- Tests reveal bottled water contains nearly twice as many microplastic particles per liter as tap water. The contamination was thought to originate from the manufacturing process of the bottles and caps
- Researchers tested 259 bottles of 11 popular bottled water brands for the presence of microscopic plastic. On average, the bottled water tested contained 325 pieces of microplastic per liter
- Only 17 of 259 bottles were found to be free of microplastic particles, and none of the brands tested consistently free of plastic contaminants. The worst offender was Nestlé Pure Life, the most contaminated sample of which contained 10,390 particles per liter
- In response to these findings, the World Health Organization vowed to launch a safety review to assess the potential short- and long-term health risks of consuming microplastic in water
- A report by the U.K. Government Office for Science warned that plastic debris littering the world’s oceans — 70 percent of which does not biodegrade — is likely to triple by 2025 unless radical steps are taken to curb pollution
This article was previously published in April 2018 and has been updated with new information.
Plastic has become an incredibly harmful convenience, now threatening environmental and human health alike, and in more ways than one. There’s the issue of bulk plastics in our landfills, where it will remain indefinitely since most plastic does not biodegrade,1 and microplastics — microscopic pieces of degraded plastic — which now choke waterways across the globe and contaminate drinking water and sea life.
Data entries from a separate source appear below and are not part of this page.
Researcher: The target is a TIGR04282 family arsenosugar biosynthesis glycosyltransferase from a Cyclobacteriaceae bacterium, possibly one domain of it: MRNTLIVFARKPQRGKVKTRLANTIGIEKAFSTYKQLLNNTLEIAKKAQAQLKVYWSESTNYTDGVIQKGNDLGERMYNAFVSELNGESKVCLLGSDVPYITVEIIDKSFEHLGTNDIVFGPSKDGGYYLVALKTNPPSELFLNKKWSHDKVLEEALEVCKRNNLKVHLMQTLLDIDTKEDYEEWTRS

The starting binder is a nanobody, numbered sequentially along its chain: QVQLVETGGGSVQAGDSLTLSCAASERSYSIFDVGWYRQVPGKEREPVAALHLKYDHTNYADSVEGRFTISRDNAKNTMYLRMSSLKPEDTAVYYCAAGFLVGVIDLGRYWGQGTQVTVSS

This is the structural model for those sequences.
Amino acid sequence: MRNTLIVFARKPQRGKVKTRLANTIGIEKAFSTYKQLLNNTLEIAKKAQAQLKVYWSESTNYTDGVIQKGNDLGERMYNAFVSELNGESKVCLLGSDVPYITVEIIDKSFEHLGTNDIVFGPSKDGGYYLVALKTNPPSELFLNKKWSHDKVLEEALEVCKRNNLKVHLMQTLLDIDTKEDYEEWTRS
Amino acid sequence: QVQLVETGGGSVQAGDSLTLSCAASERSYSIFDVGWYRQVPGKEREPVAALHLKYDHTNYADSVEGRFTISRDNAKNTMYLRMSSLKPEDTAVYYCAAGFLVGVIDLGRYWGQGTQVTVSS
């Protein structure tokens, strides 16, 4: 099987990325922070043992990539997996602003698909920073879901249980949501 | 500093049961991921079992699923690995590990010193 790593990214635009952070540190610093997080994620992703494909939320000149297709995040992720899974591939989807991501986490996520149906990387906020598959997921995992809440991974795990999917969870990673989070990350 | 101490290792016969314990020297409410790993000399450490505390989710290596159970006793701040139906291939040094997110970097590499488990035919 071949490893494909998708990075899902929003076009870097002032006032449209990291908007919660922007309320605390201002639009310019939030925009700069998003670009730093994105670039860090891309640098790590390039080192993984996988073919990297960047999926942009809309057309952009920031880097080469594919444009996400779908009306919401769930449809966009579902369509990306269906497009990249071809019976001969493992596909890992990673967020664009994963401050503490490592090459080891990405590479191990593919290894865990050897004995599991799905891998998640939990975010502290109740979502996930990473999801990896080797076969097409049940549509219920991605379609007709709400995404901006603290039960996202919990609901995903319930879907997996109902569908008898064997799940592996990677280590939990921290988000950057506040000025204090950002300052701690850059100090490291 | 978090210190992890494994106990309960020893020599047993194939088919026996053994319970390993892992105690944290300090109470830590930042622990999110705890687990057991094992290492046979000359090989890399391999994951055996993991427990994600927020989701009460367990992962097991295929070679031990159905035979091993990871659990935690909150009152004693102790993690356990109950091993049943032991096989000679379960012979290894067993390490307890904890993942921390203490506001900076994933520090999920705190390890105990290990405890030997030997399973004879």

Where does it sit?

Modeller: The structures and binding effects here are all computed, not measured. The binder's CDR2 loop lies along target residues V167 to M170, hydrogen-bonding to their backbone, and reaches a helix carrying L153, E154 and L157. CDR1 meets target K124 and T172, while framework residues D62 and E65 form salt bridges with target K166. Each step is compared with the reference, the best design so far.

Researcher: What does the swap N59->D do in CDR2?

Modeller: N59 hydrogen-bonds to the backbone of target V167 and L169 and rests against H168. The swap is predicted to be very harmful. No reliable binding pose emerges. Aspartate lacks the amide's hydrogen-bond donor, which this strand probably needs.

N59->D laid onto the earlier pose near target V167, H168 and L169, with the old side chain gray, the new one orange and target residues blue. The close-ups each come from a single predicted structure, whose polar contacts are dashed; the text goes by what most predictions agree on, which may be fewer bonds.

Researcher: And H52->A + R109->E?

On top of that, there are the chemicals used in the production of plastic, many of which have hormone-mimicking activity, thereby threatening animal and human health, including reproductive health. Disturbingly, recent tests reveal most bottled water contains microplastic pollution2 — contamination thought to originate from the manufacturing process of the bottles and caps.
As shown in the featured video, in 2018 a CBC Marketplace investigation of bottled water found plastic contamination, including rayon and polyethylene, in 30 of 50 water bottles tested. Plastic was even found in bottled water that was sold in a glass container.
Researchers at the State University of New York also tested 259 bottles of 11 popular bottled water brands for the presence of microscopic plastic on behalf of Orb Media, a nonprofit journalism organization. Brands included Aquafina, Nestle Pure Life, Evian, Dasani and San Pelligerino. On average, the bottled water tested contained 325 pieces of microplastic per liter; just over 10 of those pieces were at least 100 microns in size, the rest were smaller.
Most of these bits and pieces are so tiny they’re invisible to the naked eye. To reveal them, the researchers used a special dye that binds to plastic, combined with infrared laser and blue light. Using orange-colored glasses, you can see the particles appear light up like stars in the night sky when the water sample is viewed under a microscope.
hyden said:
Humans and the money system. If someone can make money then they will. with no respect towards other creatures and humans have lost all interconnectedness with the bigger picture…just all about making money.
Man is stuck in his cave…Plato and the man in the cave.
Im about to go Hermit some days
hyden said:
https://www.mdpi.com/2227-9717/10/2/265
Its everywhere. A couple of New Zealand water bottled companies one from Coromandel had micro plastics….
It was evaluated that all those samples had traces of microplastics.
Funny cause like my mum said…”older generations recycled and reused everything glass jars for preserving etc…we are the throw away generation.
cunning5tunt said:
But it’s not just water. Any plastic bottle or container or lid will have a film of fine plastic dust on the inside and outside of it. This film comes from dust created as the raw plastic pellets used to make the bottles rub against equipment and each other as they pass through the machinery used to manufacture the pellets and the bottles. There will also be dust created from the bottles travelling through their manufacturing machinery and the filling machinery This dust will travel through a processing facility and end up everywhere, Sure you can wash the bottles but there is only so much you can wash off and out of a bottle. So think about the same microplastics in sauce bottles, spread jars, milk bottles and all plastic drink bottles, The greatest exposure will come from items you consume the whold bottle, jar or tub of in one sitting. A sauce bottle will be low exposure as you only consume a small amount, but a soft drink bottle will be high expsore as you likely drink the whole bottle in one sitting.
It’s like people that are amazed to find steel fiings in grain and seed products such as oats. If you run a magnet through a large sack of oats it will come out a little bit furry with steel filings. This is from the product passing through the processing plant and wearing the augers and bins away, all that material worn off ends up somewhere. I was amazed when I was running maintenance at a seed factory at just how worn things like the spiral blade of an auger in a machine hopper wil get. It will start off 10+mm thick and wear paper thin.
cunning5tunt said:
You could of course put plastic through a refraction system and burn the resulting fuel to release elemnets of microplastics that are even smaller. After all plastic is basically oil.
THIS SELF SUFFICIENT FAMILY MAKES THEIR OWN FUEL FROM PLASTIC!
hyden said:
“Pollution is nothing but resources we’re not harvesting. We allow them to disperse because we’ve been ignorant of their value.”